Результат изучения пролиферативной способности спленоцитов и кариоцитов представлен в таблице 2.

Из таблицы 2 видно, что пролиферация спленоцитов по сравнению с контролем увеличивается в 1,5-4,2 раза, а кариоцитов от 2,1 до 12,7 раз.

Изучалась пролиферативная активность спленоцитов в сравнительном аспекте после 24 и 44 часов инкубирования. При этом пролифертивную активность оценивали по числу импульсов/минуту ³Н-тимидина, введенного в культуру клеток на 4 часа. Результаты представлены в таблице 3.

Из таблицы 3 следует, что при всех концентрациях препарата пролиферация клеток увеличивается с увеличением срока инкубирования по сравнению с контролем в 1,5-14 раз.

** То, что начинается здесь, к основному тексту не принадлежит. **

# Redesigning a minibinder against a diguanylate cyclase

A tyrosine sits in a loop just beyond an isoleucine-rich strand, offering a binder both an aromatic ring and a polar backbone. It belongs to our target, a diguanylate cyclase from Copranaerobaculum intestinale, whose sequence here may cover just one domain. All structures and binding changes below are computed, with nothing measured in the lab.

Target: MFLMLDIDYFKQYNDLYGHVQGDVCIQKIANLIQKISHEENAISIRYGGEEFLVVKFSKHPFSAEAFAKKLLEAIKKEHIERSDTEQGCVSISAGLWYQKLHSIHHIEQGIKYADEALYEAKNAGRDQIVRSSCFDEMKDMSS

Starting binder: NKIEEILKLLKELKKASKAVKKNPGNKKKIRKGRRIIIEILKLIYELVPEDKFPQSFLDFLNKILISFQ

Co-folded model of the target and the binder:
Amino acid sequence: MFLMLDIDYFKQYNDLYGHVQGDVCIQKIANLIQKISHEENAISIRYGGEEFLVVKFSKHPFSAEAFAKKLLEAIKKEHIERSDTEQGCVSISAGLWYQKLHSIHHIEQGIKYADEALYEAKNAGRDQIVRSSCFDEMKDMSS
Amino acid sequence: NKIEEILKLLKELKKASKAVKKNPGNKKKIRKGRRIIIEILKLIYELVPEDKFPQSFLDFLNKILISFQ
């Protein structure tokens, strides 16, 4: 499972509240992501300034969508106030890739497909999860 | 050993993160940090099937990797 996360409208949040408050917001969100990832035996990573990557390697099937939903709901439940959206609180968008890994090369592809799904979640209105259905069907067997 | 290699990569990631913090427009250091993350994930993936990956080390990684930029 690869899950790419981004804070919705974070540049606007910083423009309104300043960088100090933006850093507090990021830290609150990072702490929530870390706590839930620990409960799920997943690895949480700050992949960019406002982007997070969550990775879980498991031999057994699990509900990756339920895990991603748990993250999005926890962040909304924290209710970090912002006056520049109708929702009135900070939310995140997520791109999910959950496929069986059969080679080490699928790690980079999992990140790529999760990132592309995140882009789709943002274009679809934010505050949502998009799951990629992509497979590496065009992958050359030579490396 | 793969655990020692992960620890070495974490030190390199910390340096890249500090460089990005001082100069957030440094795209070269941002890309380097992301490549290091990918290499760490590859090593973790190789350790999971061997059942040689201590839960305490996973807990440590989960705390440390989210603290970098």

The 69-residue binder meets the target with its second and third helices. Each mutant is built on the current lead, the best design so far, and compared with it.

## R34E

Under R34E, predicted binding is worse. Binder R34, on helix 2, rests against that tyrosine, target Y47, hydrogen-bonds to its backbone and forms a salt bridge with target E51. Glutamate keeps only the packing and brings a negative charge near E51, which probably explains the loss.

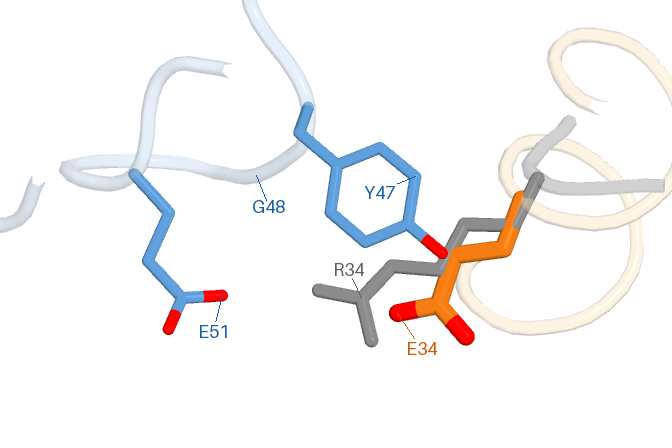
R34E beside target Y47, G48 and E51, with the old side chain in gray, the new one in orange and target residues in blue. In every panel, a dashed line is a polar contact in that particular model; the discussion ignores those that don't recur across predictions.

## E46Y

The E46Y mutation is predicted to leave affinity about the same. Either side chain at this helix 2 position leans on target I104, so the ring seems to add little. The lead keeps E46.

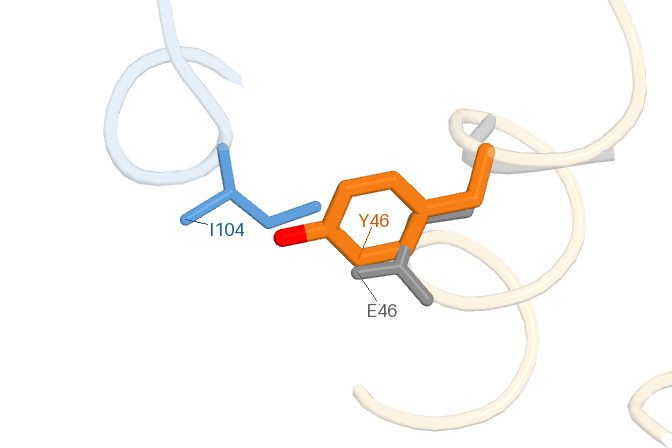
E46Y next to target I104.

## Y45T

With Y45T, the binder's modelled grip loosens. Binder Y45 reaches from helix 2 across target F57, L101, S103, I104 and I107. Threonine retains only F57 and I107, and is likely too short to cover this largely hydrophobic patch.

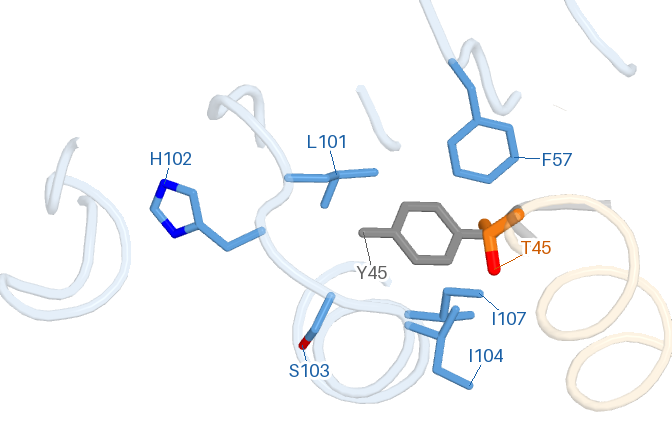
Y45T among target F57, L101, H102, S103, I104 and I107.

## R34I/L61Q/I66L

Полученные результаты свидетельствуют о том, что препарат в условиях in vitro усиливает пролиферацию клеток селезенки и костного мозга. При этом частичная гибель клеток не является определяющим в процессе их размножения и не влияет на усиление пролиферации оставшихся нормальных клеток.

Препарат был опробирован в рабочих концентрациях на ограниченном числе больных: с незаживающими трофическими язвами, послеоперационным свищем, при переломе.

Препарат вводили внутримышечно 1 раз в неделю в течение 1-2 месяцев.

Пример 1.

Больной Н., 35 лет, с послеоперационным свищем. После проведения курса лечения в течение 2 месяцев произошло полное заживление раны без повторного операционного вмешательства.

Пример 2.

Больная С, 72 года - незаживающая трофическая язва. После проведенного курса в течение 1 месяца произошло очищение и полное заживление язвы.

Пример 3.

Больной К., 45 лет - перелом голеностопного сустава.

После курса лечения в течение 1,5 месяцев произошло восстановление костной ткани без осложнений. Рентгенологически доказано ускорение восстановительного процесса.

Таким образом, заявляемое средство в условиях in vitro и примененное на ограниченном количестве больных доказывает возможность его использования с целью активизации собственных стволовых клеток.